Onun adı anıldığında, akla ilk gelen şey, dinî meselelerdeki berrak düşüncesi ve
İslam’ı sade, anlaşılır bir şekilde anlatma çabasıdır. O, bilgiyi bir hazine gibi saklamak
yerine, herkesin faydalanabileceği bir miras haline getirmek için mücadele etmiştir.
Yalnızca teorik bir âlim değil, aynı zamanda yaşantısıyla örnek bir insandır. İman ve
akıl arasında sağlam bir köprü kurarak, dinî meseleleri modern dünyanın
gerçekleriyle uyumlu bir şekilde ele almıştır.

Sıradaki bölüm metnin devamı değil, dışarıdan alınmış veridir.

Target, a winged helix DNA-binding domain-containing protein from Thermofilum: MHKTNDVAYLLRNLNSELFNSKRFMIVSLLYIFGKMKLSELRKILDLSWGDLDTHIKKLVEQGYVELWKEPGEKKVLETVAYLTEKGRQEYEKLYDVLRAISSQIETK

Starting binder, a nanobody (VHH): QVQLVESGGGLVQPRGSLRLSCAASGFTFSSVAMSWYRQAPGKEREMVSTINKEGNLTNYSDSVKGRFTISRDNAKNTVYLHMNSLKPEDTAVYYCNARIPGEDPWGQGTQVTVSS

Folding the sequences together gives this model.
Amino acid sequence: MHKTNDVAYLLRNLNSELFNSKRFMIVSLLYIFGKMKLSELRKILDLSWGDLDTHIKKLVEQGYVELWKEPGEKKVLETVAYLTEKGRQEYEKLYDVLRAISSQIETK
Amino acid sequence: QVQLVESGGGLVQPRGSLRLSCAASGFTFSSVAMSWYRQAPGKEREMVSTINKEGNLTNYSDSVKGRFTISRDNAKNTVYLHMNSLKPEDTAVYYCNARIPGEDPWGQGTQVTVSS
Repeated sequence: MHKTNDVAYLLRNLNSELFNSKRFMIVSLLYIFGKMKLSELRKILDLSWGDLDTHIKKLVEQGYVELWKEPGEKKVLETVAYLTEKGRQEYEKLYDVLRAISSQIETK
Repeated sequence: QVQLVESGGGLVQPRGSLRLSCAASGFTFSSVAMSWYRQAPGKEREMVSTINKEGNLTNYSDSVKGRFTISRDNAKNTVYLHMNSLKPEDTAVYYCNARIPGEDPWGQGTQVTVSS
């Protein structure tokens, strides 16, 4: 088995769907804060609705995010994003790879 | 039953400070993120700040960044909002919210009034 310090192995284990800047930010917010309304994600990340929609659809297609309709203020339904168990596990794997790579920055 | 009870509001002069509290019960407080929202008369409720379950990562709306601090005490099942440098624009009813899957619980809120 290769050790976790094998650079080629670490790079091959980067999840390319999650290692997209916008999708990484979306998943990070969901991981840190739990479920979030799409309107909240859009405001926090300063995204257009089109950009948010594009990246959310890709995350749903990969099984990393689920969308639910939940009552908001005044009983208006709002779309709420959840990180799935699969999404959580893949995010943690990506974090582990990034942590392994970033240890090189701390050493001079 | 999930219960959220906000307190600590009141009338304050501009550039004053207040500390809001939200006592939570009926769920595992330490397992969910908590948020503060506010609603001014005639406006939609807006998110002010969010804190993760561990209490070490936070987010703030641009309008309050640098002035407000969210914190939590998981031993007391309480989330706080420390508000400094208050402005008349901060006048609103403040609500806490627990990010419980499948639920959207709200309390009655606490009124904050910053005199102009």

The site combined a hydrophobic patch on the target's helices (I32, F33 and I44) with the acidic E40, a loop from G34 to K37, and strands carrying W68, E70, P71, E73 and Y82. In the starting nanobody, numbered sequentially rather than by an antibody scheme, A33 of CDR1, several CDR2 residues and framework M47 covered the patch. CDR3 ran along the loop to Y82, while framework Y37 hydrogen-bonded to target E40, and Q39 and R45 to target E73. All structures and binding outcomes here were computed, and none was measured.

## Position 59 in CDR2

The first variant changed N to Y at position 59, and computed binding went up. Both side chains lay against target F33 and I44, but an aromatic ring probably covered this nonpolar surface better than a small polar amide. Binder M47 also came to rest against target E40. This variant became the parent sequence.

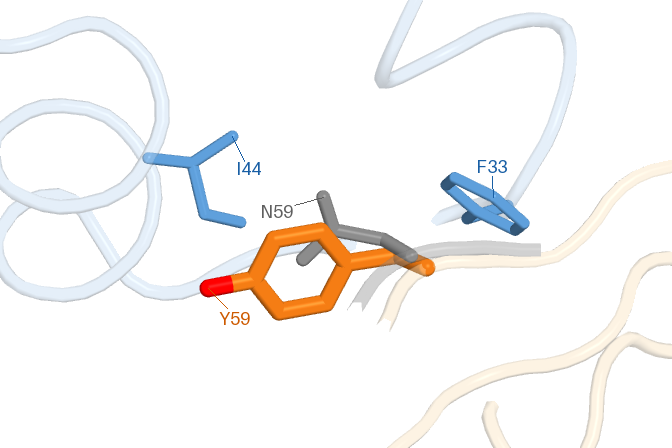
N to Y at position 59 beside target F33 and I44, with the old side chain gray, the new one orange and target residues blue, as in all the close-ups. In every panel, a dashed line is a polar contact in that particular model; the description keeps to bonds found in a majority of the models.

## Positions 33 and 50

Abdülaziz Hoca’nın öğretileri, bilgiyle donatılmış bir insanın, vicdanını ve aklını rehber
edinerek nasıl bir denge içinde yaşayabileceğini göstermiştir. Onun konuşmalarında,
insanı saran bir samimiyet vardır. Süslü sözlerden ve karmaşık ifadelerden uzak
durur; çünkü onun amacı insanları etkilemek değil, onlara fayda sağlamaktır.

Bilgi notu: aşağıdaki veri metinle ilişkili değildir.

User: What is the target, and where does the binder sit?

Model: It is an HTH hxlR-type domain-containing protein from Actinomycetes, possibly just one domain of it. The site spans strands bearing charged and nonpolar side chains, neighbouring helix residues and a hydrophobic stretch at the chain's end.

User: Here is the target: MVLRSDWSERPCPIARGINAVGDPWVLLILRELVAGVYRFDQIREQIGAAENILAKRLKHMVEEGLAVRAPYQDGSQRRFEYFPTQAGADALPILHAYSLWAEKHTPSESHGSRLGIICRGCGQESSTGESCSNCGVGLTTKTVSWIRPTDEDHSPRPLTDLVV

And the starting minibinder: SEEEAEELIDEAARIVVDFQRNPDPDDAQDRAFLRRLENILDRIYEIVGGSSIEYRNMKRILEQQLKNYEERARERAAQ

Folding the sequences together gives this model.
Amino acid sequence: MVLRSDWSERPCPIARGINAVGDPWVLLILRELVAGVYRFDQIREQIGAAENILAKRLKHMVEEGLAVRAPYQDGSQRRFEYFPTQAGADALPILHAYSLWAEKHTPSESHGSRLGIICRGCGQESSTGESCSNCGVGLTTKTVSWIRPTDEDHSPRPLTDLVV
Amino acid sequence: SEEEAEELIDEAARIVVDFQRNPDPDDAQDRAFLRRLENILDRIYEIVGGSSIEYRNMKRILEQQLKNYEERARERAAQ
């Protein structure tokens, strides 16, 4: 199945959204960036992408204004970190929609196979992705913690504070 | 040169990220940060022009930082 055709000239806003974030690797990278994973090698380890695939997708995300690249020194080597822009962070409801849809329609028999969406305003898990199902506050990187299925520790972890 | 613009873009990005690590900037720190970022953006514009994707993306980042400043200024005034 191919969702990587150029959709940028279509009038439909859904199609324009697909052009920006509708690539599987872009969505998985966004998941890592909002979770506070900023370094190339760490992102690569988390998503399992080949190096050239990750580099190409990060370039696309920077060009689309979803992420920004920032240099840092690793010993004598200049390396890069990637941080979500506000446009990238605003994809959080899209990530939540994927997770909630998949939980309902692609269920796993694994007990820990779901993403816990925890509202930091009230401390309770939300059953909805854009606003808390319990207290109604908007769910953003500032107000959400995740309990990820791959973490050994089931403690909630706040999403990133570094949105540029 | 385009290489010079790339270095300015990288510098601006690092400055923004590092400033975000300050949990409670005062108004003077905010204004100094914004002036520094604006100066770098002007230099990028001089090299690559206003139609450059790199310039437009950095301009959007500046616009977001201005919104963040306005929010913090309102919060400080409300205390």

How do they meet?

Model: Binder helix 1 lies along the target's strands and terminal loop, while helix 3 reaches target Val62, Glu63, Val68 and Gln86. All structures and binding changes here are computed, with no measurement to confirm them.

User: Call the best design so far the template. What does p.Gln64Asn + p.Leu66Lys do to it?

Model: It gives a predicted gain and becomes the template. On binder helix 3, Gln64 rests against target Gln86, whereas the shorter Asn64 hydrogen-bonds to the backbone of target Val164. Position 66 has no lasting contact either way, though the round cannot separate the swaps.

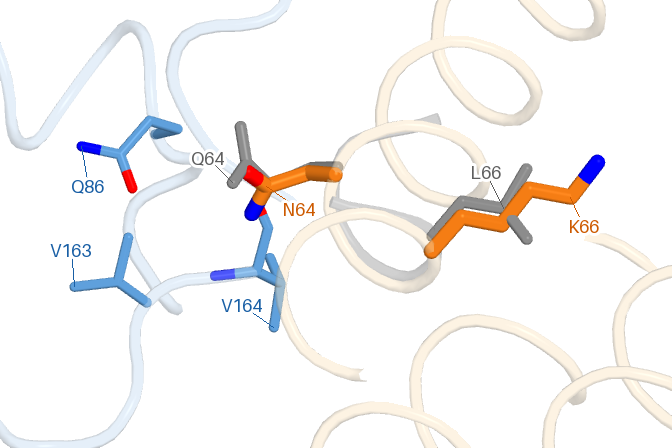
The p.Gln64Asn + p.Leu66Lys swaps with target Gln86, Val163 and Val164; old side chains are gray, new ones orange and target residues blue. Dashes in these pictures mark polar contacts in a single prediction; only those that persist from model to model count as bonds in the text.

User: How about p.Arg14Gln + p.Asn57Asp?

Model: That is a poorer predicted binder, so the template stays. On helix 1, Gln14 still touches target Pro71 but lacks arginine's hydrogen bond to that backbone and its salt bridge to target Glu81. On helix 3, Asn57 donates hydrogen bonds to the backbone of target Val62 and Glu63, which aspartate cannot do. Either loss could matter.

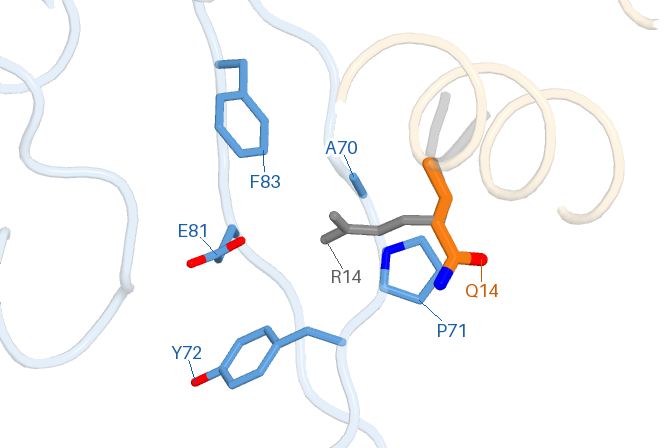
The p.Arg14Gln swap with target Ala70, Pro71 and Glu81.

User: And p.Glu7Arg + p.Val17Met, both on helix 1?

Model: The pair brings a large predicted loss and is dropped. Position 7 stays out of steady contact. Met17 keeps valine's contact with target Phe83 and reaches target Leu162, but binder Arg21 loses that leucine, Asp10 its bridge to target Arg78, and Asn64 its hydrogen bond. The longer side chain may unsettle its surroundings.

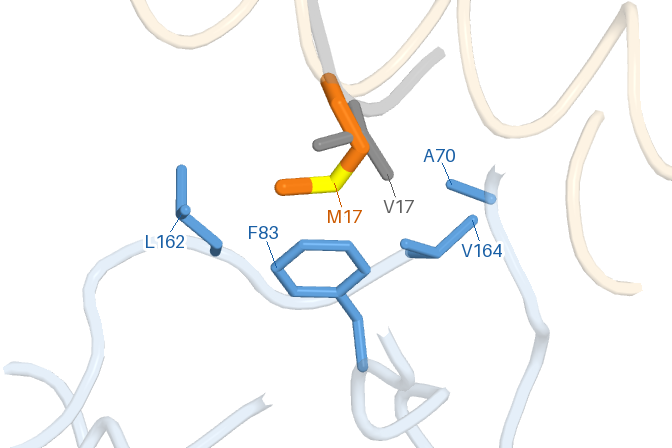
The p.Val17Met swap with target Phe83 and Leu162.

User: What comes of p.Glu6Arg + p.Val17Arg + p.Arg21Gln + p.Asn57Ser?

Hayatını İslam’ın temel prensiplerini doğru bir şekilde anlatmaya adayan Hoca,
tartışmalı konularda da cesur bir duruş sergiler. Gerek Kur’an-ı Kerim’e olan vurgusu
gerekse hadisleri anlama konusundaki hassasiyeti, onun ne kadar titiz bir ilim adamı
olduğunu gösterir. O, sadece eleştiren değil, çözüm sunan bir âlimdir.
Ancak Abdülaziz Hoca’yı sadece ilmî yönüyle anmak, onu eksik tanımak olur. Onun
yüreği, insan sevgisiyle doludur. Toplumun her kesimine hitap eden bir anlayışa
sahiptir. Kendisine yöneltilen sorulara sabırla cevap verir, eleştirilere yapıcı bir şekilde
yaklaşır. İnsanların kalbine dokunan bu tavrı, onu bir hoca olmanın ötesine taşır; onu
bir dost, bir ağabey yapar.
Bu dünyada güzel insanlar azdır; çünkü güzellik, yalnızca surette değil, özde
aranmalıdır. Abdülaziz Bayındır Hoca, özünde güzel olan insanlardan biridir. İlmiyle,
tevazusuyla, gayretiyle ve samimiyetiyle bizlere şunu öğretir: Gerçek bilgelik, insanın
hem aklına hem de kalbine hitap edebilmektir.
Onun gibi bir rehberle aynı çağda yaşamış olmak, büyük bir nimettir. Hoca’nın izinden
yürüyen herkes, bilgiyi aydınlık bir meşale gibi elden ele taşıyacak ve onun mirasını
geleceğe aktarmaya devam edecektir. Bu deneme, ona duyduğumuz sevginin ve
hayranlığın küçük bir nişanesi olsun.